The first few months were kind of bad but I finally got it together and decided to make some changes. We have redone our living room and kitchen at the moment. I will be doing another post about each one in the next few days so I can show you guys some amazing pictures of all the changes. I have a few more small changes in the kitchen but I cant wait to show you guys and then you can be with me for the other changes.
 
One last things that is new in my life is...I am a Mary Kay consultant.
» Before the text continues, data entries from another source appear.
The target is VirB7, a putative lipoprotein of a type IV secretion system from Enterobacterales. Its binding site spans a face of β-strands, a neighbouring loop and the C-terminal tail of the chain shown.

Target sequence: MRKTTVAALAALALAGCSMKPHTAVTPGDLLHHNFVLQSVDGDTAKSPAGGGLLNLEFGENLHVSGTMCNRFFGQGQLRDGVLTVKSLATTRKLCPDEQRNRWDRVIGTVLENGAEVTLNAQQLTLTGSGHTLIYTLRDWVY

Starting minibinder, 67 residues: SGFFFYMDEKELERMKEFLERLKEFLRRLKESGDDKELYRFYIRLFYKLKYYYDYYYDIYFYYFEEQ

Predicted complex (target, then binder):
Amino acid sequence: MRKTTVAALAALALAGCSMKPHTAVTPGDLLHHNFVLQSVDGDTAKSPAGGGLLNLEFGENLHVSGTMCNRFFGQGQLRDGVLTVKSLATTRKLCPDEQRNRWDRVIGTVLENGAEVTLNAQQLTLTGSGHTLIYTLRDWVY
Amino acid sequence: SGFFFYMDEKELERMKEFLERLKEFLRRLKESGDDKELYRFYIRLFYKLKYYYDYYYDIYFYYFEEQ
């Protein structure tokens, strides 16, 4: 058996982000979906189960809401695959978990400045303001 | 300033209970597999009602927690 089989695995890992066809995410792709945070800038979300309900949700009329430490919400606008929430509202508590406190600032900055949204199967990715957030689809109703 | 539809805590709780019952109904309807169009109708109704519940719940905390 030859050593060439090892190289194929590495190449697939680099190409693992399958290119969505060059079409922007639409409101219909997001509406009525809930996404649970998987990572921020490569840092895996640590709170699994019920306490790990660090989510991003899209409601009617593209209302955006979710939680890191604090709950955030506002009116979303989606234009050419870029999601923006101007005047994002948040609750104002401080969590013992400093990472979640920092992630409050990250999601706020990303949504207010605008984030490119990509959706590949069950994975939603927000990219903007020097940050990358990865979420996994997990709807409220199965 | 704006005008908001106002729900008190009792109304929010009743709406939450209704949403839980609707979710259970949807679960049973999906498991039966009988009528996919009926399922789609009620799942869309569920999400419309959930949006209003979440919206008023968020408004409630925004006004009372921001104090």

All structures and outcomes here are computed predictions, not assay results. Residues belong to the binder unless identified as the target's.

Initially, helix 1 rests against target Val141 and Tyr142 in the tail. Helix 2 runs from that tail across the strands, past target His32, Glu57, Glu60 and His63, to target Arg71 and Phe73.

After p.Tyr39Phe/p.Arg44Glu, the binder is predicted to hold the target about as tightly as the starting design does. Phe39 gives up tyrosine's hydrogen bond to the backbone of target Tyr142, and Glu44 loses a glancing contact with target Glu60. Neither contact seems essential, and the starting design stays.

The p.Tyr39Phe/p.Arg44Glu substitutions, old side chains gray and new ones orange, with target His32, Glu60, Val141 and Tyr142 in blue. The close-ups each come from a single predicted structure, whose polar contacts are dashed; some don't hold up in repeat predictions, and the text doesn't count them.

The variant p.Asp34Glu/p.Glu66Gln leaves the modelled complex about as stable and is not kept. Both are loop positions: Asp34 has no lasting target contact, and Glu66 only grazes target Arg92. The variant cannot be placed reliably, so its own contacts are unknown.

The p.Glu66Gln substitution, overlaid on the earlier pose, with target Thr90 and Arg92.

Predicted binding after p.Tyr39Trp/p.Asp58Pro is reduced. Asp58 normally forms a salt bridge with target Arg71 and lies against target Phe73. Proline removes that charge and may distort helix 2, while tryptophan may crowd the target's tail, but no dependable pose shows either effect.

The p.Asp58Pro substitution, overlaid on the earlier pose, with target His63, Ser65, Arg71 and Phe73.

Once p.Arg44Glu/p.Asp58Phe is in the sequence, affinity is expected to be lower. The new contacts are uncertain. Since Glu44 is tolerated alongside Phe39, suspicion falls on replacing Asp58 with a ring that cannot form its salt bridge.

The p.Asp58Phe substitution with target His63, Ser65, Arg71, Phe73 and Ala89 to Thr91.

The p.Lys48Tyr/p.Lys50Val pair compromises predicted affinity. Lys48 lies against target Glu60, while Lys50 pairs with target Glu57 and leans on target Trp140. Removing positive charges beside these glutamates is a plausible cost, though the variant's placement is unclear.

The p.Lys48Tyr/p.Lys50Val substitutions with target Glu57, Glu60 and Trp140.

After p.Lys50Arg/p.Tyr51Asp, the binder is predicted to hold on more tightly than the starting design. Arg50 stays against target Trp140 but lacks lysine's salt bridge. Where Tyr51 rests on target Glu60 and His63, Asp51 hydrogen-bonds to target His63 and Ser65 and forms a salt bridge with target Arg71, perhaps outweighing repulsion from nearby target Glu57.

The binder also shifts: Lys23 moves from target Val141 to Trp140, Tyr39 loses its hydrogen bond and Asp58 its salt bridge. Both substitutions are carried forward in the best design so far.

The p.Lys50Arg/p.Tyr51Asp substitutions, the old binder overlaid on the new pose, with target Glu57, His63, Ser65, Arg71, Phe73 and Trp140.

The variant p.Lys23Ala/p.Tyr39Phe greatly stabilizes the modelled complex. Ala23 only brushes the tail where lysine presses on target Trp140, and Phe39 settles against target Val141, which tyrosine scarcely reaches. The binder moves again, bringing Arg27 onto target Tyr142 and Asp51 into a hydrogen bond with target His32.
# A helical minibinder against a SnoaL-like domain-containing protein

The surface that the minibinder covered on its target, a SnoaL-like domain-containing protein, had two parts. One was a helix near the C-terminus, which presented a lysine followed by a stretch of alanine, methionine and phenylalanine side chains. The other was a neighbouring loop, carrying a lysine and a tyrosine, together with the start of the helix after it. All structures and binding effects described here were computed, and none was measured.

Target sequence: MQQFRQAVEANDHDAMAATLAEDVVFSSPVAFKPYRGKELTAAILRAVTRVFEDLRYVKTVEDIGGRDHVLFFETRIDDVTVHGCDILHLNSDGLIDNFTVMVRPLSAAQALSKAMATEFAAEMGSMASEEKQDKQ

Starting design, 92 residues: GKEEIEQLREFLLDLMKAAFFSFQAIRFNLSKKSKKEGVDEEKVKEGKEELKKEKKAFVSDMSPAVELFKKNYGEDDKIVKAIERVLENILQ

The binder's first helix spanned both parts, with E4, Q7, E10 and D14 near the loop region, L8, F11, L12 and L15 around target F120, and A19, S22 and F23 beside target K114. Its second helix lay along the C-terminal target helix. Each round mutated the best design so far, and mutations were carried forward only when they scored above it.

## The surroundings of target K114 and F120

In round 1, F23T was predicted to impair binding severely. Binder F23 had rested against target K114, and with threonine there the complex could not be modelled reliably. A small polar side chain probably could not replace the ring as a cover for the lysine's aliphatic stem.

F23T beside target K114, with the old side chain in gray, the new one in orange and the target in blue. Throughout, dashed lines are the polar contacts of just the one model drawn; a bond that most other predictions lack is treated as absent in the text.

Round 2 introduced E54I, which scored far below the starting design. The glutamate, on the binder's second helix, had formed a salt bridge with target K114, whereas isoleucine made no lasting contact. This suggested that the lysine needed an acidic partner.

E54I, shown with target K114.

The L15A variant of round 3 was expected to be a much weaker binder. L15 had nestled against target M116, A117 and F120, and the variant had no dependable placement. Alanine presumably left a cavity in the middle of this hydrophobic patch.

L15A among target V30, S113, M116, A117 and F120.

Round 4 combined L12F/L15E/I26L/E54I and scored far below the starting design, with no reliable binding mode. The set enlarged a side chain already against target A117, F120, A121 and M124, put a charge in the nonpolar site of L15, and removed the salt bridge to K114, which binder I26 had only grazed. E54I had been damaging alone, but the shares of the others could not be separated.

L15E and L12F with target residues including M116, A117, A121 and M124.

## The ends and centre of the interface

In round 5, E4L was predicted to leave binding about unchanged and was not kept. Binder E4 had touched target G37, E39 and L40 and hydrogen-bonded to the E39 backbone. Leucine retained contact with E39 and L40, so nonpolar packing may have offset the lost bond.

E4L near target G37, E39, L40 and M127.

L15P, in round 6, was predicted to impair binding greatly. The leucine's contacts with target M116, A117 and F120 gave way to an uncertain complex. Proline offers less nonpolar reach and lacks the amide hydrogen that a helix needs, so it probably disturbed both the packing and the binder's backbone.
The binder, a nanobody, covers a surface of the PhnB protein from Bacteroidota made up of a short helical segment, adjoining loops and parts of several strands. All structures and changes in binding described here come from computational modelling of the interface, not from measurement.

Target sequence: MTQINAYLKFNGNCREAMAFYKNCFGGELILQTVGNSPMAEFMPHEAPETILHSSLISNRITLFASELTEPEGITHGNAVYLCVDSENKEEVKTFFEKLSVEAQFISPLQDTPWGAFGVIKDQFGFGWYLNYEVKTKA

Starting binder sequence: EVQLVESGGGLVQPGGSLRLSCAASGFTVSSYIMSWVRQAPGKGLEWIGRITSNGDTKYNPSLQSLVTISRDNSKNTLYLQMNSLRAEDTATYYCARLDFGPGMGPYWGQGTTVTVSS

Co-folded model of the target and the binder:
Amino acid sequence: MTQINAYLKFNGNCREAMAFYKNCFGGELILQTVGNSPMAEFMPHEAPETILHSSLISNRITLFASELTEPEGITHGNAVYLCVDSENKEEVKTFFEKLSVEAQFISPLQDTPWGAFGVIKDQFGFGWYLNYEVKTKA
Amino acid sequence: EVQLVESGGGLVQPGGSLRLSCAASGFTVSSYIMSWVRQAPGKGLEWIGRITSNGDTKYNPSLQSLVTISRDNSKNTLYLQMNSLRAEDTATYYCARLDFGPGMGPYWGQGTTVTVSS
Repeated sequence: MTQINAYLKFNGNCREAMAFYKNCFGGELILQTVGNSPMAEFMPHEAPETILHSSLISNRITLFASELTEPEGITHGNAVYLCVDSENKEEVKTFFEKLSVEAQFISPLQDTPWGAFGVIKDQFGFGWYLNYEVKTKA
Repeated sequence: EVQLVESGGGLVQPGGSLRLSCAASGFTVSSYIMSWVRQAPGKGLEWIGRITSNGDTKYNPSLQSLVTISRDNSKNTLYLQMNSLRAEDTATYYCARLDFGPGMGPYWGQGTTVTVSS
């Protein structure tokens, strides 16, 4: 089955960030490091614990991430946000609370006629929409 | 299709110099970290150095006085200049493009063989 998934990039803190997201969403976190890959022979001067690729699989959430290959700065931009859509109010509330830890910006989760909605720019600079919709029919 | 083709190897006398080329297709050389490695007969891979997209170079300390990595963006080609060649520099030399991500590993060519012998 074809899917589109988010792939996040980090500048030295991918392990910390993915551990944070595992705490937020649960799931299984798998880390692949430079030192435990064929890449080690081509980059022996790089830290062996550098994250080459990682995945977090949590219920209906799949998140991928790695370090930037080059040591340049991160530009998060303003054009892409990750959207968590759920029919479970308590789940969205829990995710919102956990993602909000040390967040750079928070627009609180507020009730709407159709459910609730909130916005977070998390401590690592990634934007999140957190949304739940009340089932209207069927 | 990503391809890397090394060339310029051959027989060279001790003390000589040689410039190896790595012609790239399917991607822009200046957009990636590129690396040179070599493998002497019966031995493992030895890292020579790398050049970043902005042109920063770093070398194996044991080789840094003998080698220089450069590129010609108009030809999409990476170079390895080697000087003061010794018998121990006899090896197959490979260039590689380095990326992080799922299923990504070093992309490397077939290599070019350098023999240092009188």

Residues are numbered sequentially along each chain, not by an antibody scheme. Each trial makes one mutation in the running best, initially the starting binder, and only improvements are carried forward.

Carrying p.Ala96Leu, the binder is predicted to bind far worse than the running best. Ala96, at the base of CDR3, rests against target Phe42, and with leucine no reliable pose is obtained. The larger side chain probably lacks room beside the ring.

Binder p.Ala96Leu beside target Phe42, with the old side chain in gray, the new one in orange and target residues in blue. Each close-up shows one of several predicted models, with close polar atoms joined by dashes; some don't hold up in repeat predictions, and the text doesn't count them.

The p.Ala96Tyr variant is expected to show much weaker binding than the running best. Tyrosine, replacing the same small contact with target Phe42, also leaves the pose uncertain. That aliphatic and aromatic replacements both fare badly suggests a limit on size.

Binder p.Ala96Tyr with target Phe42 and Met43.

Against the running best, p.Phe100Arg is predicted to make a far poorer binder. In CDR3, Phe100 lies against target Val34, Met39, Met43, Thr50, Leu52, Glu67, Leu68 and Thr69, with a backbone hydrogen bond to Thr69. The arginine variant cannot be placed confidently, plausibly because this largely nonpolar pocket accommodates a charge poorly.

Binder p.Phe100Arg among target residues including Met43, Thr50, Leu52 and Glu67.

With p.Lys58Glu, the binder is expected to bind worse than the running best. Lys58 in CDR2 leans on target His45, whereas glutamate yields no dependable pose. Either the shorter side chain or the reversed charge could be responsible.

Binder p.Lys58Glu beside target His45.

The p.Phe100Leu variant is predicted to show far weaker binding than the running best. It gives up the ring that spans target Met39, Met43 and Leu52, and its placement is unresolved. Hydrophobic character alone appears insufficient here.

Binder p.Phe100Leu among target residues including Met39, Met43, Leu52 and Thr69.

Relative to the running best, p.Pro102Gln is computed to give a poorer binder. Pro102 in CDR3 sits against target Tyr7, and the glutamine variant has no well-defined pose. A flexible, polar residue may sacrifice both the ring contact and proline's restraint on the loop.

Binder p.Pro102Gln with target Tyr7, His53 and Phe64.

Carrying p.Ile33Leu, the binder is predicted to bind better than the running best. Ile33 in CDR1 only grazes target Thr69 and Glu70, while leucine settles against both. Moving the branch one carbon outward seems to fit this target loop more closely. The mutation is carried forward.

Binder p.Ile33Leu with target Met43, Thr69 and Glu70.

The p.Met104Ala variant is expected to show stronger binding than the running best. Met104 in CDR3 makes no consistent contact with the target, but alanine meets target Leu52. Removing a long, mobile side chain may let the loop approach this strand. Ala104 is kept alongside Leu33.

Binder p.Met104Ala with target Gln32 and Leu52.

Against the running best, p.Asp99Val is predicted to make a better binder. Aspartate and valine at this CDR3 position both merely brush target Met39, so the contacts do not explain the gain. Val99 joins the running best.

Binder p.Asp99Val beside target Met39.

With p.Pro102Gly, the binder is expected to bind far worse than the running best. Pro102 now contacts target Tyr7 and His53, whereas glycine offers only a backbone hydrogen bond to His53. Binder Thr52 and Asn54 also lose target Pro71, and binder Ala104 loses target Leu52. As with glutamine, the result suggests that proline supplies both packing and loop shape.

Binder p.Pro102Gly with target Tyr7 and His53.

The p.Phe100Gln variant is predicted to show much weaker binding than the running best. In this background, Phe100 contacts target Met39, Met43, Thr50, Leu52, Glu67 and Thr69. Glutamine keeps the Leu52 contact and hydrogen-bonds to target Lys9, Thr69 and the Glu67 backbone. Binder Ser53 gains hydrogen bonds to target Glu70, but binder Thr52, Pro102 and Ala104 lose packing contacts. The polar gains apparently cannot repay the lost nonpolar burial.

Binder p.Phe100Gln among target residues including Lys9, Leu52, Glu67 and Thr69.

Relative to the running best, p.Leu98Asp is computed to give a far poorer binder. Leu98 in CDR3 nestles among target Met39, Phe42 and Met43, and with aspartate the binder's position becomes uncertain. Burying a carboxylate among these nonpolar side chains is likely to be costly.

My best friend had joined and asked if she could give me a facial to help her out for practice. I had been to a few parties before so I knew about the products but of course I was going to help her out. I was in a dark place with only a handful of people that I was close to, no job, and no reason to get up in the morning. Out of all the great reasons she told me about joining the two that really had me thinking hard that this was the path for me were: a great sisterhood and you would be your own boss.
 
 She was telling me that you would not be alone in your journey even though you would be running your own business. I needed/wanted to be around other people. She was telling me that we would be in a unit and our unit has meetings to get together and talk about upcoming events, challenges for our unit and also company, prizes, and classes. It is called Ladies Night. Just what I was needing. One hour a week to be around other woman, to be dressed up, and best of all to take my mind off of things at home. After going to a few meetings it really helped and I have made some great new friends that I talk to all the time and would be there for any one of them. I have also met some great people from all other states that I have met at conference and other events. How many people can say that they truly love there job and have made true friends.
 
When I said that I didn't have a job I meant I hadn't had a job in a long time. I have adult ADD. It is something that I have had to deal with about all my life. I can't keep focus very well. I don't really know how to explain it or what to call it other than I get bored really fast. When I have had a job a few jobs in the past and they start out great. I am excited and ready to learn but doing the same thing everyday with no challenge or change just gets to me. I know you are thinking if you did more or was maybe better then you could move up and be challenged more. I'm a very fast learn and do everything that I'm told and expected of me. With me being with Mary Kay it is just so much better. Yes, Mary Kay is a company but that's what I love. It is a company that has structure, gives challenges, and goals to work to but with it being your business you can do what you want. You can make your own goals and challenges: for the week, month, and/or year. You don't have to worry about quotas or a certain amount of sales each month and the best part YOU get to decided when and how long you work. You can work everyday of the week 8 hrs a day, 3-4 days a month, once a month, etc and the best part you don't have to ask anyone and wait to see if it is approved, you can just take the time off. 
 
  Well, now that I have written what feels like a book, we have came to the end of the ride. I hope that you are still here and will be with me for the rest of my journey through a new "pregnancy" adventure, remodels and projects, Mary Kay, and just everyday life. If you have any questions or comments about anything that I have talked about please let me know. I would love to hear from you and talk with you. Thanks for listening and talk to everyone soon! Have a beautiful day!!